*** Opening of DATA ***

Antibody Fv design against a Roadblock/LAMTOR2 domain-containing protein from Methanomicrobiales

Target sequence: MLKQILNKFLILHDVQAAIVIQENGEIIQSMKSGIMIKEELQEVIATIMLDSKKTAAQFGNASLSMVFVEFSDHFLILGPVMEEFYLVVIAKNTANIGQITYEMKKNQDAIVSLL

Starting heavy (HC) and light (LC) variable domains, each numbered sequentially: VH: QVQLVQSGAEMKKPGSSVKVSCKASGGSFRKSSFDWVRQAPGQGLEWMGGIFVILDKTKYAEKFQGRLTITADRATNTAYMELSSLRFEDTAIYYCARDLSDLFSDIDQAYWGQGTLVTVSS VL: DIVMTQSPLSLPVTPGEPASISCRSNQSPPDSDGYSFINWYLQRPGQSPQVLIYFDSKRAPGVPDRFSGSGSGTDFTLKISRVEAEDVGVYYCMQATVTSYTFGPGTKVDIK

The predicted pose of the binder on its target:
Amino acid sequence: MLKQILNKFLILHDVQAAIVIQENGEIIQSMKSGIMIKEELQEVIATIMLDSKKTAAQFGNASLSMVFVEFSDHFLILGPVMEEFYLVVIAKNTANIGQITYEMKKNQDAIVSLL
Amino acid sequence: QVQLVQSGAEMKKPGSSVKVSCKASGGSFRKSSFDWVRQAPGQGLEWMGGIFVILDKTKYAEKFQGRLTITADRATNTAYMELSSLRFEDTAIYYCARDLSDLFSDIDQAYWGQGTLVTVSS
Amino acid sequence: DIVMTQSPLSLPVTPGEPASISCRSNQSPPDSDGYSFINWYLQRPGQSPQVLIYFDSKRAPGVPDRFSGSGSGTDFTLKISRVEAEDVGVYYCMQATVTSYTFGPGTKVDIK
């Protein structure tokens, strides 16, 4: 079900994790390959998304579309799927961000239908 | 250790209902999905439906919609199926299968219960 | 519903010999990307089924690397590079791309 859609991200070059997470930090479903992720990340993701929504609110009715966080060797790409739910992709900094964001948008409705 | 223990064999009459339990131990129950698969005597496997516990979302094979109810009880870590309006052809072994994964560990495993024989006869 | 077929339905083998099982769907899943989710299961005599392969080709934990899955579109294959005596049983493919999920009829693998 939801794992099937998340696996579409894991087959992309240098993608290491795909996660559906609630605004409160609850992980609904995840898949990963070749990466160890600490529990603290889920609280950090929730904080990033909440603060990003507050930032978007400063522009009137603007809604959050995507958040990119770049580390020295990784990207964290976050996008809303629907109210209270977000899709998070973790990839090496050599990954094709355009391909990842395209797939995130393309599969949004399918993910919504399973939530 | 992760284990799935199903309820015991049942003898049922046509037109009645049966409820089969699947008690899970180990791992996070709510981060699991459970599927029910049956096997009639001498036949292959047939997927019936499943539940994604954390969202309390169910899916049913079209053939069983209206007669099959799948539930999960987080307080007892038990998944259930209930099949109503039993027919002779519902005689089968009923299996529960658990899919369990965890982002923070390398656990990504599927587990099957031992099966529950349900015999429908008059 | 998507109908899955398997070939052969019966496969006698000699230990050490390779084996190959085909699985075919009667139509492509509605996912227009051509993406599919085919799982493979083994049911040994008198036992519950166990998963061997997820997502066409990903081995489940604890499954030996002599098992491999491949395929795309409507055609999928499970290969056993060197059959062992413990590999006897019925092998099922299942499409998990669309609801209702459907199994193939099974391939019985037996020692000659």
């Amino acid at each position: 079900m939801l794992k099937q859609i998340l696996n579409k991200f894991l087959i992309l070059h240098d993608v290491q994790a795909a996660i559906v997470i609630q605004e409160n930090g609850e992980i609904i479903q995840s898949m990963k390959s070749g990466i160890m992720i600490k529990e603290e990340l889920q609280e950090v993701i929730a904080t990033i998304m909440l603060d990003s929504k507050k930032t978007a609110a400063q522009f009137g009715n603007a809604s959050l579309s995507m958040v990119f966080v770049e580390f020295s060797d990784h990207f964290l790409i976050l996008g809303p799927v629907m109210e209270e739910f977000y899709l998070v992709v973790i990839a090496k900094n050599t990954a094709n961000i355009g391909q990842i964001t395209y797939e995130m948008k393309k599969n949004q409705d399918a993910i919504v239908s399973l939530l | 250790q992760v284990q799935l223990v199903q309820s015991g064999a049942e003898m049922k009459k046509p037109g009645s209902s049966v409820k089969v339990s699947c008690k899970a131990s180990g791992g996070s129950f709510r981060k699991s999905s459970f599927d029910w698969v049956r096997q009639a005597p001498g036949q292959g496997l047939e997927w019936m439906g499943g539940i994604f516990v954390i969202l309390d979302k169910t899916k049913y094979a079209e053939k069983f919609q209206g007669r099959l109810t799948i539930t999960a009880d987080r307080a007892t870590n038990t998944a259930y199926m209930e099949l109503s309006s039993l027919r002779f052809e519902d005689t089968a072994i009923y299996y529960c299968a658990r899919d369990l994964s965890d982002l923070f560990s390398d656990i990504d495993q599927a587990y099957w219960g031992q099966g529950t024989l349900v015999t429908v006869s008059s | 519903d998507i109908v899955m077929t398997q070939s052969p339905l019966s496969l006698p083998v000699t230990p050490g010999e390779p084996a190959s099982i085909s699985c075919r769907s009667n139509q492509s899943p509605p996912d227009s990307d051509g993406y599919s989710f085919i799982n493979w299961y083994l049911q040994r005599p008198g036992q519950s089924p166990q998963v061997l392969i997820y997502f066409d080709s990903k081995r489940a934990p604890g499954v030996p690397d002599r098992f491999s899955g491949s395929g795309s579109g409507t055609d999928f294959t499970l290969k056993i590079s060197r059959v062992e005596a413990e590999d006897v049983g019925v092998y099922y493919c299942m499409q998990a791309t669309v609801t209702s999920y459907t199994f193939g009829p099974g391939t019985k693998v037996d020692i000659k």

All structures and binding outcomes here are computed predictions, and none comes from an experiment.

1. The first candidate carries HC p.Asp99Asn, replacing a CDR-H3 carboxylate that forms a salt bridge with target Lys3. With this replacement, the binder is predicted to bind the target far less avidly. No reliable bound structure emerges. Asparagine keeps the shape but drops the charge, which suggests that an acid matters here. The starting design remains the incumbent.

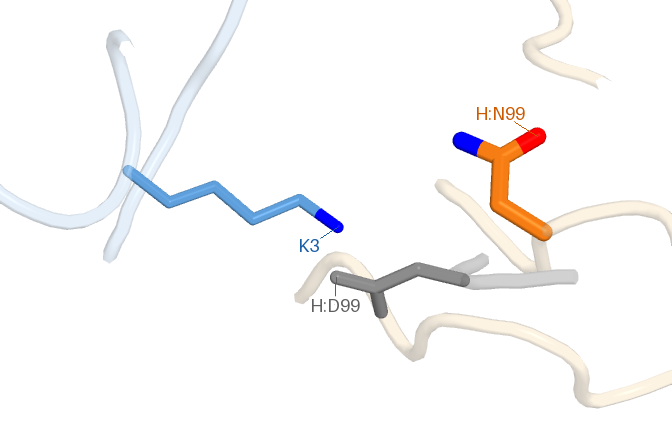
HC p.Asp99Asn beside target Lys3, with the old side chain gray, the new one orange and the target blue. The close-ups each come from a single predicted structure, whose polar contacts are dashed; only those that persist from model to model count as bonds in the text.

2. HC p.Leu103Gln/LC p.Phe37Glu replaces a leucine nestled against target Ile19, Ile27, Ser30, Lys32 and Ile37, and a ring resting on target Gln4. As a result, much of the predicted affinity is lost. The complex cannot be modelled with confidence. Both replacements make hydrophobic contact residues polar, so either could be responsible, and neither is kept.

*** Close of DATA ***

Which lines of the data hold the string "binder"? Return each of them.

The predicted pose of the binder on its target:
1. The first candidate carries HC p.Asp99Asn, replacing a CDR-H3 carboxylate that forms a salt bridge with target Lys3. With this replacement, the binder is predicted to bind the target far less avidly. No reliable bound structure emerges. Asparagine keeps the shape but drops the charge, which suggests that an acid matters here. The starting design remains the incumbent.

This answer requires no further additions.